Early philosophies of aesthetics constantly circled around this opposition and their most important descriptions were developed within this framework. For example, the antagonism of perception and thought is mirrored in the relation of beauty to truth, as the latter two are the respective utmost expressions of the former two. At the same time, ontology is linked to the subjectivity of taste. The work and what it is ‘saying’ demands to be substantiated through translation or paraphrased in an adequate language, while aisthēsis can take direct possession of the ‘truth’ through cognition of a form and its idealness. Nevertheless, there is a remarkable analogy that can be made between the two. Just as truth has been determined since Aristotle as the conjunction of sentence and reality, the adaequatio intellectus et rei, in Baumgarten beauty is a correspondence (consensus) of either the unity of an apparition with an idea or of an order of thought with the thing being shown. These reflect the same figure, once as correspondence, saying or responding to the same thing, and again as consensus, a common feeling on the level of sensation—in both cases a ‘com-’ or a ‘co-’, a coming together or identification—a coherence like an equation without numbers that solves itself. Baumgarten repeatedly, inspired by Leibnizian rationalism, insisted that truth, whether logical or aesthetic—i.e. evidential—truth, comes from the senses and used the same ‘formula’ to relate truth to reason as an analogy. We are thus confronted with two perfectiones, two lines of one equation: on the one hand the fulfillment of the form in beauty, and on the other hand the fulfillment of the idea in truth. This figure is typical of classical thought, which worked with units, equivalents or consummation, and it is no coincidence that Hegel, as regards artworks, attempts to meld ‘truth’ and ‘beauty’ into a single identity. Heidegger too, in his oft overlooked afterword to “The Origin of the Work of Art,” claimed: “When truth sets itself in the work, beauty appears. This appearing (as this being of truth in the work and as the work) is beauty,” making the event of beauty truly part of the event of truth in art, while conversely the truth of art is first articulated in beauty.

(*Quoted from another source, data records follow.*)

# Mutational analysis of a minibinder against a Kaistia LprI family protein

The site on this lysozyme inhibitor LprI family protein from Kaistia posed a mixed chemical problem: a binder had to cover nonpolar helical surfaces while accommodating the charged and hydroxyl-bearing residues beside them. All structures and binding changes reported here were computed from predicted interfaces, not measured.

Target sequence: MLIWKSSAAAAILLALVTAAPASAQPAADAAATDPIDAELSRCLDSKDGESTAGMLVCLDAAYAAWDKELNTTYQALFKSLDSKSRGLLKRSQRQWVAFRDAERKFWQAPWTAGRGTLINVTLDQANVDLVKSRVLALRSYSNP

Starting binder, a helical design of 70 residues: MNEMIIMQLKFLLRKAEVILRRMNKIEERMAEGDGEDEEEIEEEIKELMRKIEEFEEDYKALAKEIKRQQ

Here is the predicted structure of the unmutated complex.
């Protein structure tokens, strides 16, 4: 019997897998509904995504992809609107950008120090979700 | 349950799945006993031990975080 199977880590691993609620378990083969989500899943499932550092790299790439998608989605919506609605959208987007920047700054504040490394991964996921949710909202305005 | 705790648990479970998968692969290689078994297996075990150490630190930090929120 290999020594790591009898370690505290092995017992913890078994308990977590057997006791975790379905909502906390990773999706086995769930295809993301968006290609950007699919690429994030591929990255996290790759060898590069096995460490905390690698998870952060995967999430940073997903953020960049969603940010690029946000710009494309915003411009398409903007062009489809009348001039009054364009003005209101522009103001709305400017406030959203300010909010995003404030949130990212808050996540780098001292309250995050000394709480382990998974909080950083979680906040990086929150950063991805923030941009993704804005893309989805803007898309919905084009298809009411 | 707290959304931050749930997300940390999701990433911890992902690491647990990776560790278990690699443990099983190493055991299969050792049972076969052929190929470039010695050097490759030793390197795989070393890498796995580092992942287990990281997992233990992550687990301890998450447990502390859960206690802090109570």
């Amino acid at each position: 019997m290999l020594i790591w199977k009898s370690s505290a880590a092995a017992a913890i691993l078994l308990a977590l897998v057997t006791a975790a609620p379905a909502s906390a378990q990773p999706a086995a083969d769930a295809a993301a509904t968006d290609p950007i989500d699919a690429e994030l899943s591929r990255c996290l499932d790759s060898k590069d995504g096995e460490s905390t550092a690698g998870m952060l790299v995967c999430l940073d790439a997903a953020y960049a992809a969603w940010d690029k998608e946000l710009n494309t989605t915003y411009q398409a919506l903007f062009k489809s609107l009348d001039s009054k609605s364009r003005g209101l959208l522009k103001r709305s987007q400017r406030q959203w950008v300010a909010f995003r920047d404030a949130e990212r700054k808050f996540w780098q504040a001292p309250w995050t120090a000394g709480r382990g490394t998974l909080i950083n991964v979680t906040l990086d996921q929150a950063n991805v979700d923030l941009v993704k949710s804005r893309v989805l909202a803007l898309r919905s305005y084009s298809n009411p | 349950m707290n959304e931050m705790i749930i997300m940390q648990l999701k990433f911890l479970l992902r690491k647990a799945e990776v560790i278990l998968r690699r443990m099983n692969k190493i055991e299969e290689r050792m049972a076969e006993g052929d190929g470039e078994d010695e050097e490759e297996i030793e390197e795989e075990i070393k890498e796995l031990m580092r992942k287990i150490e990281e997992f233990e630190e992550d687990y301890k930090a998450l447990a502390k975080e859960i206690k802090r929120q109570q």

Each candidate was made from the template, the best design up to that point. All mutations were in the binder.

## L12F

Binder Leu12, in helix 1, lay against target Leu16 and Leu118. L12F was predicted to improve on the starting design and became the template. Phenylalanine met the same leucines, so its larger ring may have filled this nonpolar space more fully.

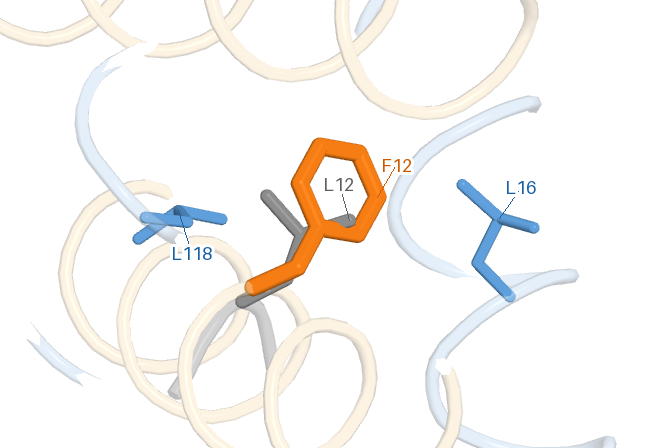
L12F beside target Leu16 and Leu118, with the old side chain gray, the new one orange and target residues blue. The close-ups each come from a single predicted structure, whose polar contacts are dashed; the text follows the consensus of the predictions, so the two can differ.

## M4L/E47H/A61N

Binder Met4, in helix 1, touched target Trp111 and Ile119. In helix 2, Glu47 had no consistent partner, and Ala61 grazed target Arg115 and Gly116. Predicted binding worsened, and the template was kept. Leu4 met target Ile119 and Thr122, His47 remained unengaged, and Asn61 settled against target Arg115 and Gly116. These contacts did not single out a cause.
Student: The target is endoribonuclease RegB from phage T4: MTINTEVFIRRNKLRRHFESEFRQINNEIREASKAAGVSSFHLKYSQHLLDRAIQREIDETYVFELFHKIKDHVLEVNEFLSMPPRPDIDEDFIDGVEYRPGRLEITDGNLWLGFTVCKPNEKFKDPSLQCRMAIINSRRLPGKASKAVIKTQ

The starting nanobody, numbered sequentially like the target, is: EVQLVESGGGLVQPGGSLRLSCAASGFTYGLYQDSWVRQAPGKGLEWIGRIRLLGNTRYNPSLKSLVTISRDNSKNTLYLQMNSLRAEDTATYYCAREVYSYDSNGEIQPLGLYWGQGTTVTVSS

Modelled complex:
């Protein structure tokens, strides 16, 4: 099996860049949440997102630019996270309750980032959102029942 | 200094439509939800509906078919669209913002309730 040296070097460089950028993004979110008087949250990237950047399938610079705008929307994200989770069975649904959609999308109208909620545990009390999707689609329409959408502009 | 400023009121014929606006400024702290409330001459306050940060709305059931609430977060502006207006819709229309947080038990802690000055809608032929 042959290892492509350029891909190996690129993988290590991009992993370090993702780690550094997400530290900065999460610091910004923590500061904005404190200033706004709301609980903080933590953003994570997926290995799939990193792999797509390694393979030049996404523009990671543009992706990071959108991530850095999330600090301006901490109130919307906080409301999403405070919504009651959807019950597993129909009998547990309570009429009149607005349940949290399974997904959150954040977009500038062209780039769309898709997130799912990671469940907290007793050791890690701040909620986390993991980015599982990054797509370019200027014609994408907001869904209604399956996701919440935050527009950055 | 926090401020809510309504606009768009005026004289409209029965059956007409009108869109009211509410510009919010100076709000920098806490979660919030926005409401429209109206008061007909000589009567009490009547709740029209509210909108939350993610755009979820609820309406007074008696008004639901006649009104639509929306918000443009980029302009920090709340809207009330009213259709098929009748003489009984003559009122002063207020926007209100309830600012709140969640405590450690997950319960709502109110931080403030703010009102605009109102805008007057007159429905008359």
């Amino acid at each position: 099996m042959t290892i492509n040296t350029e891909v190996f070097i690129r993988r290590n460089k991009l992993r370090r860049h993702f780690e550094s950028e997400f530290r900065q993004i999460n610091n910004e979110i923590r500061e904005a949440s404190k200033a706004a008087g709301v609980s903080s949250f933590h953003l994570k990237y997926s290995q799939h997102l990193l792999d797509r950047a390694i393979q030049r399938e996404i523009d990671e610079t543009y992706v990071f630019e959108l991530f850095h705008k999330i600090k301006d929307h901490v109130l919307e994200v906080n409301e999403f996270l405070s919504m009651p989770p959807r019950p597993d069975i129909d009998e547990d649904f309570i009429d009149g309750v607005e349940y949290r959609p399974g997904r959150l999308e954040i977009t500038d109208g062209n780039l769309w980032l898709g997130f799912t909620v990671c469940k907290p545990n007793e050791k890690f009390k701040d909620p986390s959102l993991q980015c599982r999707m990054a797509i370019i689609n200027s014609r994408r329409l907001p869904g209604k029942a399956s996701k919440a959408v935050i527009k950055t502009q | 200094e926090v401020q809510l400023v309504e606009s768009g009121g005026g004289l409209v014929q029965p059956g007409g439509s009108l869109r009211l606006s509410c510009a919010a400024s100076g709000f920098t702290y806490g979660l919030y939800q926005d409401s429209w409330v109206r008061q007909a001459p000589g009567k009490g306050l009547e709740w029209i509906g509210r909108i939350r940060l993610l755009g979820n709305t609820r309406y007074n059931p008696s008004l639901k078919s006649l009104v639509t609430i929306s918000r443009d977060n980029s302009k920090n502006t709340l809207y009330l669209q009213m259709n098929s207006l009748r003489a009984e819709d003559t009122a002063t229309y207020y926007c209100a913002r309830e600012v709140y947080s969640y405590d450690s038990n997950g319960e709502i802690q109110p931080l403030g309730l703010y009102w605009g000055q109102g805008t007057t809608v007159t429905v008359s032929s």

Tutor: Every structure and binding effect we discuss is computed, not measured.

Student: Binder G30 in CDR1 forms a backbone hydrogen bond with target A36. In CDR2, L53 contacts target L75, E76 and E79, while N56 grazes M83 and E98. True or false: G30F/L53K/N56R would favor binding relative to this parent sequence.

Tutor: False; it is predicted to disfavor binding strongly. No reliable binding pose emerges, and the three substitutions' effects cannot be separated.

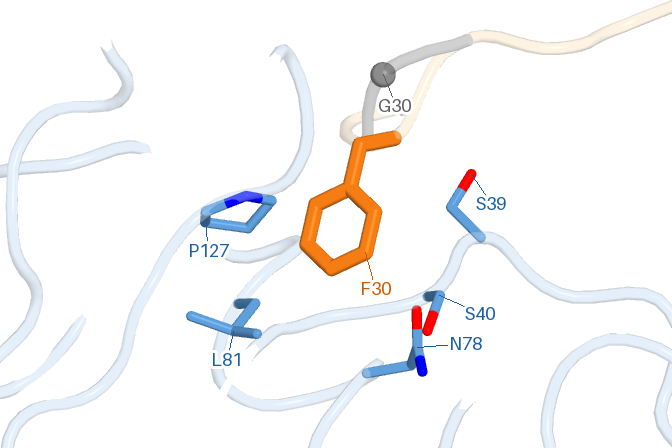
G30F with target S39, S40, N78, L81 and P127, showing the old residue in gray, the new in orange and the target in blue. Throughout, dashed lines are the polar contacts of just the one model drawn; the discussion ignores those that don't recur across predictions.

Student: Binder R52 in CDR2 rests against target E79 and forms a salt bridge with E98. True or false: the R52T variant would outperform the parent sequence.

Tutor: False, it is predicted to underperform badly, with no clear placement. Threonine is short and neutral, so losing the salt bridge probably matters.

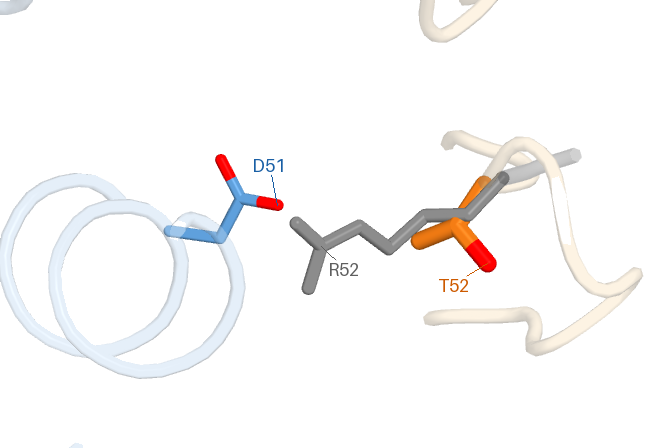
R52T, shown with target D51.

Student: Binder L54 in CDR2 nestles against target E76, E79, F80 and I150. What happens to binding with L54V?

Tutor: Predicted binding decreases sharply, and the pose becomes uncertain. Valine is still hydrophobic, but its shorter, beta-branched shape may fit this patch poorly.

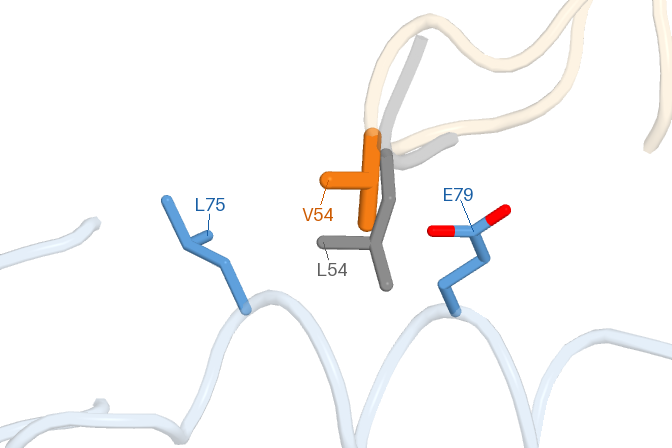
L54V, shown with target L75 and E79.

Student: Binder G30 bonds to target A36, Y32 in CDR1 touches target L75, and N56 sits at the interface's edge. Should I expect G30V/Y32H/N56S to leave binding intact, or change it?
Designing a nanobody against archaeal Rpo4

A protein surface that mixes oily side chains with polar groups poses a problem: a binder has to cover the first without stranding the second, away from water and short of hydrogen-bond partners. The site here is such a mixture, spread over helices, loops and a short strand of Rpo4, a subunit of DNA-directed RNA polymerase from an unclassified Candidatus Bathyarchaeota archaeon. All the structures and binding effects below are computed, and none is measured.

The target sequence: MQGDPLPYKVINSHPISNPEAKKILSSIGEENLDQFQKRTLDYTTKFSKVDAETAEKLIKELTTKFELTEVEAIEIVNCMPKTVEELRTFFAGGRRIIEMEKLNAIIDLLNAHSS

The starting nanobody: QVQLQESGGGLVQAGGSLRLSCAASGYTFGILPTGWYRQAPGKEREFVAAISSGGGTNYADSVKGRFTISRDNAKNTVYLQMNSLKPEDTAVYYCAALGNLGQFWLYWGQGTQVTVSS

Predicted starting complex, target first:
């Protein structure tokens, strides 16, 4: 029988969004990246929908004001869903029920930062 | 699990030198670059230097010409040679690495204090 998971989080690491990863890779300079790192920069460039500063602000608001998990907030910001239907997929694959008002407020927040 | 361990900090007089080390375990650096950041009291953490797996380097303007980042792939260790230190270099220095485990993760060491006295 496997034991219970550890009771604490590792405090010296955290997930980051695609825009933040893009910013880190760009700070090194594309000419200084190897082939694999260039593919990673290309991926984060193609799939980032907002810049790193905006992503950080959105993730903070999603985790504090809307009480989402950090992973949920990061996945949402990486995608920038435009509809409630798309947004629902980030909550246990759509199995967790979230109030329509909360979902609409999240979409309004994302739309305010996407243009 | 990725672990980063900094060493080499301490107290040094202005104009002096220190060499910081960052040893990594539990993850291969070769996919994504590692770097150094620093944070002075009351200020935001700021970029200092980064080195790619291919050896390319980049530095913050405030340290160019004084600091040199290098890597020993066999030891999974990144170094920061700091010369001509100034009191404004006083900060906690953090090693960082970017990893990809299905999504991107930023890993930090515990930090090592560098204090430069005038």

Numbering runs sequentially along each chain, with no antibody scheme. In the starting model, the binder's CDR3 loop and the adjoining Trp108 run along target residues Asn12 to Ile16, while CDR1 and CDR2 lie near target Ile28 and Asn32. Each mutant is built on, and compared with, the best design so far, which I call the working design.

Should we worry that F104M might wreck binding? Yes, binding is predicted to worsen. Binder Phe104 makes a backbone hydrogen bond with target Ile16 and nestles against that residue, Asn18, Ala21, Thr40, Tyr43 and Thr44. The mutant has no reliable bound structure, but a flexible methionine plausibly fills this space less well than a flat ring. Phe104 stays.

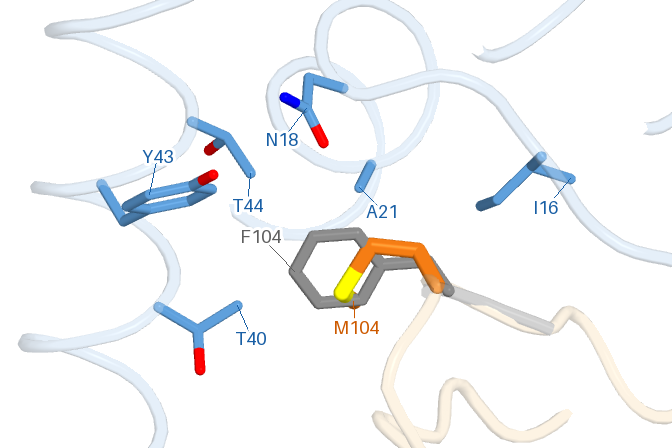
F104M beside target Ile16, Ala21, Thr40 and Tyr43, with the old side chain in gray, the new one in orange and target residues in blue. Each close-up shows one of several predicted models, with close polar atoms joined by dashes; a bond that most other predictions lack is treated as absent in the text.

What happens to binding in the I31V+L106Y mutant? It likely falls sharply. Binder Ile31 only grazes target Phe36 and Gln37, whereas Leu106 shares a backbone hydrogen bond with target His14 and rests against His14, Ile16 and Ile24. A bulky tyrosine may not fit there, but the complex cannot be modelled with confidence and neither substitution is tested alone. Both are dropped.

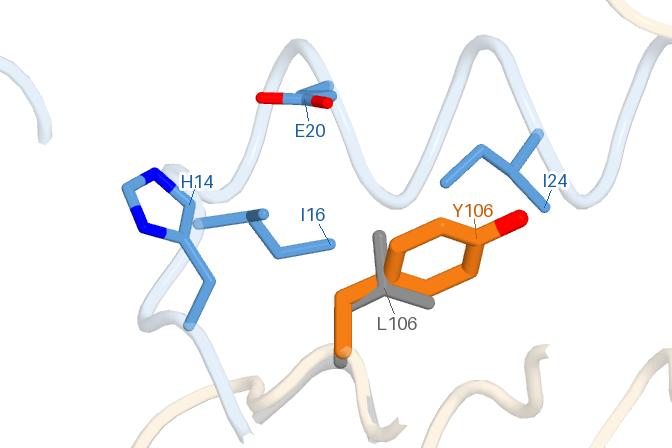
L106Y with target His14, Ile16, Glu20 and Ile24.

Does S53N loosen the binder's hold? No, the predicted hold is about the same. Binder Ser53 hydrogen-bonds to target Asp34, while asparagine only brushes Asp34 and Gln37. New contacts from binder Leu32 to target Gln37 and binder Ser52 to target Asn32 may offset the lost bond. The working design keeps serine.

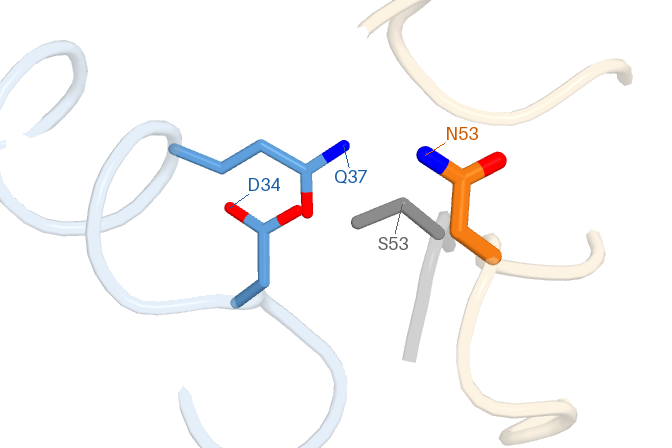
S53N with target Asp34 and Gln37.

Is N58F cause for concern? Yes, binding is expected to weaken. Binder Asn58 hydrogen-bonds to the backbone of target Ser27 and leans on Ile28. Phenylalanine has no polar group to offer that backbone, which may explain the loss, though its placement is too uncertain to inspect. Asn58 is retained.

The coincidence of appearance and appearing (Schein and Scheinen) as well as apparition, and their inherent meanings of phenomenon, deception, and coming to light allows for both the depreciation of perception as well as the leap to the concept of truth, which in all cases remains the final criterion. Ontologically, these convergences are situated completely within an understanding of beauty that dates back to antiquity; to the geometric normativity of kalokagathía. Friedrich Hölderlin also yearned for such isonomic Classical Greek pathos, as applied to the beauty and goodness of the artistic idea. Thus beauty’s connection to apparitions (phantasma), sight (opsis) and light (phōs) is grounded in its relation to ‘seeing’ in the meanings of ‘being, making, and becoming manifest’ (phainein)—the precondition for all ‘insight’ (synesis). It is striking that, as regards their roles, beauty is to perception as truth is to discourse. They are different and yet intertwined dispositifs of identification and mystification. Statements only appear to be true if they touch on and resonate in being or reality, just as to be beautiful, something must bring together form and idea—the order of things and the ordered thought.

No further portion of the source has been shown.